The experience of creating a doubt and the experience of having a doubt removed are both empowering, like the experience of grasping an ambiguity, detecting an implication, or perceiving a non sequitur. The experience produces self-knowledge, self-reliance, and self-confidence. It also overcomes the debilitating alienation generated by indoctrination, or by loyalty-motivated self-deception.
Once I grasped the creative role of doubt and freed myself to employ it, instead of putting energy and emotion into protecting preconceptions that had been imposed on me, I was free to investigate anything and to follow any path. I became an autonomous member of the community of investigators, and thereby became collegial with people who had been ideological enemies.
I discussed this theme with Alfred Tarski. He said that the motto of Jesus, “The truth will set you free” was almost exactly backward: a better motto would be “Be free to find truth.” One of my former students said that “The truth sets you free” should be replaced with “Doubt sets you free.”

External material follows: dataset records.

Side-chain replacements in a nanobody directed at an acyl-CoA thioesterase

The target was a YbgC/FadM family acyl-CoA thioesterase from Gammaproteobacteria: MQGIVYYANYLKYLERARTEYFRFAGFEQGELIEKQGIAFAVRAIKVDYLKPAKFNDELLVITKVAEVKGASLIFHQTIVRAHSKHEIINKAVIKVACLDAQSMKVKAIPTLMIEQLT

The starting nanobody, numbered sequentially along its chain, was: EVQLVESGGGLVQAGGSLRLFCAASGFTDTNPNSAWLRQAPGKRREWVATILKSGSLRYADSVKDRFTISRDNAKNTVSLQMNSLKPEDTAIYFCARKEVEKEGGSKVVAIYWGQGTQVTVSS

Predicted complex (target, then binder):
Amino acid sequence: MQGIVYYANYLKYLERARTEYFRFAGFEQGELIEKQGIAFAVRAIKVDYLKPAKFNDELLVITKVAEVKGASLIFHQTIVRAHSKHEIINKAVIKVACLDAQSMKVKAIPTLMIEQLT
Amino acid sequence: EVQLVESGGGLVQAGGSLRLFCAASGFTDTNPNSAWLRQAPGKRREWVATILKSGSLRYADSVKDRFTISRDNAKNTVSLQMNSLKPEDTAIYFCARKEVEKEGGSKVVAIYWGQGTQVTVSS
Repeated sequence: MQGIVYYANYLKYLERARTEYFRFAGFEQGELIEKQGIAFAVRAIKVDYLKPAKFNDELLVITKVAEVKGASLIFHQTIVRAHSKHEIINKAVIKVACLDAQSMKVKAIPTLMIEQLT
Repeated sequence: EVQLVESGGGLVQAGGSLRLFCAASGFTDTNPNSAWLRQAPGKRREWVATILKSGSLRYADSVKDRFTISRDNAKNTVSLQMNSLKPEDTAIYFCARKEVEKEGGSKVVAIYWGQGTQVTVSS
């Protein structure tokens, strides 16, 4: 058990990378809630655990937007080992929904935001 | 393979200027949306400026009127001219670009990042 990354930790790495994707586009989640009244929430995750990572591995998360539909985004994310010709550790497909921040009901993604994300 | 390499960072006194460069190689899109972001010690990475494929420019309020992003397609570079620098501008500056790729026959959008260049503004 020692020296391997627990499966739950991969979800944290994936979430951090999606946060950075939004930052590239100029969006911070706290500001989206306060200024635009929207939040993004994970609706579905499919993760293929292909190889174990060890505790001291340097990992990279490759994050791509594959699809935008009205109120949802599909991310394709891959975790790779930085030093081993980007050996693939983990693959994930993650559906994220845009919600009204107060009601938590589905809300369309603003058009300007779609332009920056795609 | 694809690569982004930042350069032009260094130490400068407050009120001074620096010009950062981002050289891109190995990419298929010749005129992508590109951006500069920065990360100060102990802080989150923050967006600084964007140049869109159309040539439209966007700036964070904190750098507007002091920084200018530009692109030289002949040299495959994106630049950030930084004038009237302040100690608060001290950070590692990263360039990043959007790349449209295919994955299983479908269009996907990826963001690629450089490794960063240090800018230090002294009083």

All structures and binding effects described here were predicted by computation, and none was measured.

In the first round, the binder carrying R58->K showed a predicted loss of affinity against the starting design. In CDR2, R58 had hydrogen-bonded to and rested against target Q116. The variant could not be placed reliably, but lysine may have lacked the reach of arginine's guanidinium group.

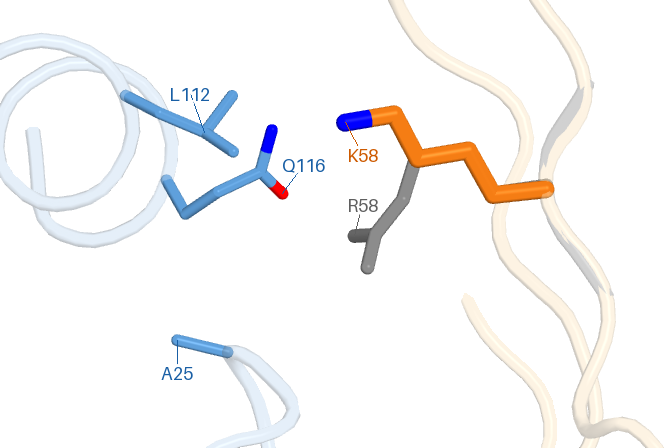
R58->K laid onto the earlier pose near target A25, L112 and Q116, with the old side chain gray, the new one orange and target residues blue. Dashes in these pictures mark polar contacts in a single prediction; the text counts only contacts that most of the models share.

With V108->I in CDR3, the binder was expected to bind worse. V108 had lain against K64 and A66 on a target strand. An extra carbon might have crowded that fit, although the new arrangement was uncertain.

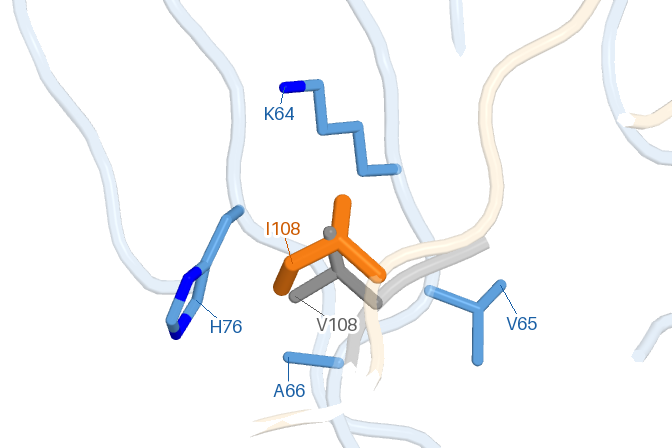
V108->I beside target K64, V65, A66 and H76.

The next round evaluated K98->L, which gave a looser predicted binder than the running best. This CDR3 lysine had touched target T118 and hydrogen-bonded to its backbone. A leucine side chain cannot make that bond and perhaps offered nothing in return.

The courses I taught were mostly introductory, having no prerequisites and presupposing no previous knowledge. I tried to reconstruct the subject-matter from the ground up. I stressed the priority of self-education over authoritarian indoctrination, and I stressed the superiority of learning how to think over being told what to think. I tried to assist students to connect with the reality that logic is about so that they could become autonomous judges of the current state of logic. One of our class mottos was ‘Ridicule the ridiculous’. I encouraged students to themselves become autonomous members of the community of investigators, and to discover and accept their own temperaments. Not every student is ready for intellectual freedom, and not every institution approves of it.
Over the years I had been fortunate to have benefited from many great institutions and many dedicated students, but I treasure the University of Buffalo and its students above all others. After I settled in here at Buffalo, I had a feeling that I had arrived at my academic home: that this is my kind of institution, these are my kind of colleagues, these are my kind of students. There was confidence, dedication and competence, without conceit, affectation or pretension. I am grateful to all of the talented and energetic people that have made my years at UB so rich. I will miss the Buffalo Logic Colloquium and the fun at the dinners and parties afterward. I will miss seeing you.
This above all: To thine own self be true.